----- INFORMATION SUPPLIED

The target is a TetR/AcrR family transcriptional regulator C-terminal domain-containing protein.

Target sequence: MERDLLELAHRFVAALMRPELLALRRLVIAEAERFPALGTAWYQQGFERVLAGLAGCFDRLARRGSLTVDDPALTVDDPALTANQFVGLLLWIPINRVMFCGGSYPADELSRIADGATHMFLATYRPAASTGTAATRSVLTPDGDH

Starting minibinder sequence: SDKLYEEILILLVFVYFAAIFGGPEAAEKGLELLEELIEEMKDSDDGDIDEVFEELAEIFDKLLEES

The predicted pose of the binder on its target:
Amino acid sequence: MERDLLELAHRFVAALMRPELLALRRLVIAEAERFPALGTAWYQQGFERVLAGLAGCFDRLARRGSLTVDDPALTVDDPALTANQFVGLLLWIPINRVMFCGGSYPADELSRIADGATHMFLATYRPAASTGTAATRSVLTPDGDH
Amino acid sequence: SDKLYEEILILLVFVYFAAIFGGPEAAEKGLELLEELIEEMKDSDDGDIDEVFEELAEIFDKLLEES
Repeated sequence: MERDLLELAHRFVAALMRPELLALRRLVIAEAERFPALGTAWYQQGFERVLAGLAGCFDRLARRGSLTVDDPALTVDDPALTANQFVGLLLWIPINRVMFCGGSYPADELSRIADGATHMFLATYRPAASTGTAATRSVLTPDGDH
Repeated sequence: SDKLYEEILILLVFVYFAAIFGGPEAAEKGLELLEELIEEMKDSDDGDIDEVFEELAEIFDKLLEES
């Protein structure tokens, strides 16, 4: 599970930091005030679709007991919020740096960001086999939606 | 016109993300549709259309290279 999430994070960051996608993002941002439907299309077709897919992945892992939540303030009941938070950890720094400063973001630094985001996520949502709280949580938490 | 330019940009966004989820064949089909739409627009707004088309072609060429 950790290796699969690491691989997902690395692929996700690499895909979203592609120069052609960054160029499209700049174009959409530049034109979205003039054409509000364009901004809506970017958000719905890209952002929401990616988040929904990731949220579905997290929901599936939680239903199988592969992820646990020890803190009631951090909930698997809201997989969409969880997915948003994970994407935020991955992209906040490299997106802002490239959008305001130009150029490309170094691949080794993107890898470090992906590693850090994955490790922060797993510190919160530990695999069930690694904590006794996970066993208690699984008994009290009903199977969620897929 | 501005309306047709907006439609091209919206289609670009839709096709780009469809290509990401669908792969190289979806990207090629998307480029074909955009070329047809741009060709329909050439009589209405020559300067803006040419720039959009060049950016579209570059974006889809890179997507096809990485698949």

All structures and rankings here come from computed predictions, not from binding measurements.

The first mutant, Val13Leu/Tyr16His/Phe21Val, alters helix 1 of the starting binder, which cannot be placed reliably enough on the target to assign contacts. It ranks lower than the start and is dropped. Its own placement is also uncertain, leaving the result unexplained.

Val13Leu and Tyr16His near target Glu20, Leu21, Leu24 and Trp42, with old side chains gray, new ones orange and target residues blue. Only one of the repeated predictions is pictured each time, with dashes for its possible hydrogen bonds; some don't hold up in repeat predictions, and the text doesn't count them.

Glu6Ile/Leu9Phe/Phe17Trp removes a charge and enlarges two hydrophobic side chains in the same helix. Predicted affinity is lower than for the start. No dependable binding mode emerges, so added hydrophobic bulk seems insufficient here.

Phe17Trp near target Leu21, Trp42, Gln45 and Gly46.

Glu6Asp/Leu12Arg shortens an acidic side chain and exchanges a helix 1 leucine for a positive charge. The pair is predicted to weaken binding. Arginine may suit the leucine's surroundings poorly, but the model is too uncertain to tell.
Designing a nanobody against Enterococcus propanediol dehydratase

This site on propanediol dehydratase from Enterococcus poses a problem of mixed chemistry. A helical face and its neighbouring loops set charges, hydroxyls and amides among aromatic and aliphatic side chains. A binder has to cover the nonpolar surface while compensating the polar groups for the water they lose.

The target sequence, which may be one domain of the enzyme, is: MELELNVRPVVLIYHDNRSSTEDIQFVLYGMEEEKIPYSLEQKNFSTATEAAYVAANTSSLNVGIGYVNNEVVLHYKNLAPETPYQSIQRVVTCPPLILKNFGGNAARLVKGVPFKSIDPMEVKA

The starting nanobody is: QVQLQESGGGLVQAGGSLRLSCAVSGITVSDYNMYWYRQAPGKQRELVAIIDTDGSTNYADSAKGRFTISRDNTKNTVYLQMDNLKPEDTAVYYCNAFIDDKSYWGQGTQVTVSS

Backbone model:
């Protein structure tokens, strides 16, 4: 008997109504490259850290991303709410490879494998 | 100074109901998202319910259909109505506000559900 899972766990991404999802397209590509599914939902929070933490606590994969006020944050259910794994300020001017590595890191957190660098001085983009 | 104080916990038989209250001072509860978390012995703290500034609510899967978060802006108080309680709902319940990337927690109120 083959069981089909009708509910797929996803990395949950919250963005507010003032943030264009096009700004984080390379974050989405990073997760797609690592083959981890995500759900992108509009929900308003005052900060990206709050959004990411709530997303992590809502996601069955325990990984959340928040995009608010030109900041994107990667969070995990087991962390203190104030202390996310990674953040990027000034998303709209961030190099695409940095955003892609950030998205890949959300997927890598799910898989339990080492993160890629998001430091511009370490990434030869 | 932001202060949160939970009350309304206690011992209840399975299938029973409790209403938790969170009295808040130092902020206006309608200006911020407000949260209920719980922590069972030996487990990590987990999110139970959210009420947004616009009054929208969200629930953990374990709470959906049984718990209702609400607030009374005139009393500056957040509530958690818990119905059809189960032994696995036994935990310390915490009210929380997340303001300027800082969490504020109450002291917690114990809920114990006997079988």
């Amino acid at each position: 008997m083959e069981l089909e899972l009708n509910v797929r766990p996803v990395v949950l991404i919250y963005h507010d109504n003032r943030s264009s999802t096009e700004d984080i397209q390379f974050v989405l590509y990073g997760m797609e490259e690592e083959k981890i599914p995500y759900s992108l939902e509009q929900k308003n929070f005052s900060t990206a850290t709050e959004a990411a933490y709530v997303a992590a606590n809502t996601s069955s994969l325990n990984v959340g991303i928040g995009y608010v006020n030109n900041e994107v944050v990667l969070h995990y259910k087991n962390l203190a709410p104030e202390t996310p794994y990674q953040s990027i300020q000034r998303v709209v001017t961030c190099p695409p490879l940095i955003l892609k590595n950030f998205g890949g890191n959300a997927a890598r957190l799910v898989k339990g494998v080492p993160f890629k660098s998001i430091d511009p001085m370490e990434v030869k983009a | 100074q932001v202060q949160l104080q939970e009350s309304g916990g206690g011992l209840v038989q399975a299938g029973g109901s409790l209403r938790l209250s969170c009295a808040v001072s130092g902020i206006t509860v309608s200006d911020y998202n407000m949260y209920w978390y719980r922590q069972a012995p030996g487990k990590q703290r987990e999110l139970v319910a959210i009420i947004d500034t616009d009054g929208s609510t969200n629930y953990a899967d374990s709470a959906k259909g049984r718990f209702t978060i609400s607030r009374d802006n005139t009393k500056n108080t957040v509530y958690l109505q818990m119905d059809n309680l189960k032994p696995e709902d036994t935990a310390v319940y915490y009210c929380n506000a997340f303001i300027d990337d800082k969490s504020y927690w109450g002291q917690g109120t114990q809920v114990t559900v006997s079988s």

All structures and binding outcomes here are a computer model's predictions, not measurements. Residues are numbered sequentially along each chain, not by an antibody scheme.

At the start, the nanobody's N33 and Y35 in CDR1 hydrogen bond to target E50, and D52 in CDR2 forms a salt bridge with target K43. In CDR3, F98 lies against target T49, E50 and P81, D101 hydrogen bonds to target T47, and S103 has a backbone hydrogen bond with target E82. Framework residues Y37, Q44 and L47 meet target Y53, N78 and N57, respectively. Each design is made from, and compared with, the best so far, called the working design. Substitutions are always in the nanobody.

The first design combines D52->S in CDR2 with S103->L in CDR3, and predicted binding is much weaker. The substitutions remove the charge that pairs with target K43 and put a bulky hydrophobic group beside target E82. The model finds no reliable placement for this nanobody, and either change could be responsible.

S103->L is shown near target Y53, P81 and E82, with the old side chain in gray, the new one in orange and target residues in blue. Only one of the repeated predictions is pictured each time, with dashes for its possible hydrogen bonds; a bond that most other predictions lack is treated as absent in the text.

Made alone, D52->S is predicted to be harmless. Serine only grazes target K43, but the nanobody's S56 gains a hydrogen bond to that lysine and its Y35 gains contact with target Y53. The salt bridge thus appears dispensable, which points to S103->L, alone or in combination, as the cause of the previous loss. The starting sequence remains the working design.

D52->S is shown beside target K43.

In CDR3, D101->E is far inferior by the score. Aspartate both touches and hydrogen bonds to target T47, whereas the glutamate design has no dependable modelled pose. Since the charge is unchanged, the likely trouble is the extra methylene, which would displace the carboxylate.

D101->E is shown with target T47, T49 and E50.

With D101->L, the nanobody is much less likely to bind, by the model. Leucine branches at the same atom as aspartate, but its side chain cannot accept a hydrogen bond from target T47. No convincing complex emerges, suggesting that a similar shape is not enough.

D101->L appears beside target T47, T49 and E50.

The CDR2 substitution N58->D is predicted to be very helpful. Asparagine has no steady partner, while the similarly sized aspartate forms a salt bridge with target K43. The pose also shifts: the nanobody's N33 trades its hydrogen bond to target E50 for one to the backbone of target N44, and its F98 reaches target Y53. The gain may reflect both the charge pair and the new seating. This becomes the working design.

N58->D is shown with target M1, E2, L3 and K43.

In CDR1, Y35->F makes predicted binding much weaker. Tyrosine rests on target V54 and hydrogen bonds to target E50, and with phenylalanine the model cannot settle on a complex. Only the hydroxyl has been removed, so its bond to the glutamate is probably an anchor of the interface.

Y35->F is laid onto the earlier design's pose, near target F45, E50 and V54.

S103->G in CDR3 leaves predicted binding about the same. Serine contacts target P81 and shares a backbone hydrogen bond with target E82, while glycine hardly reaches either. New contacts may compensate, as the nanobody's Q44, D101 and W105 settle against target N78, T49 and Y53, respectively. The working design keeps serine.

----------

Return only the lines of the records in which the string "SDKLYEEILILLVFVYFAAIFGGPEAAEKGLELLEELIEEMKDSDDGDIDEVFEELAEIFDKLLEES" appears.

**EXERCISE SOLUTION**
Starting minibinder sequence: SDKLYEEILILLVFVYFAAIFGGPEAAEKGLELLEELIEEMKDSDDGDIDEVFEELAEIFDKLLEES
Amino acid sequence: SDKLYEEILILLVFVYFAAIFGGPEAAEKGLELLEELIEEMKDSDDGDIDEVFEELAEIFDKLLEES
Repeated sequence: SDKLYEEILILLVFVYFAAIFGGPEAAEKGLELLEELIEEMKDSDDGDIDEVFEELAEIFDKLLEES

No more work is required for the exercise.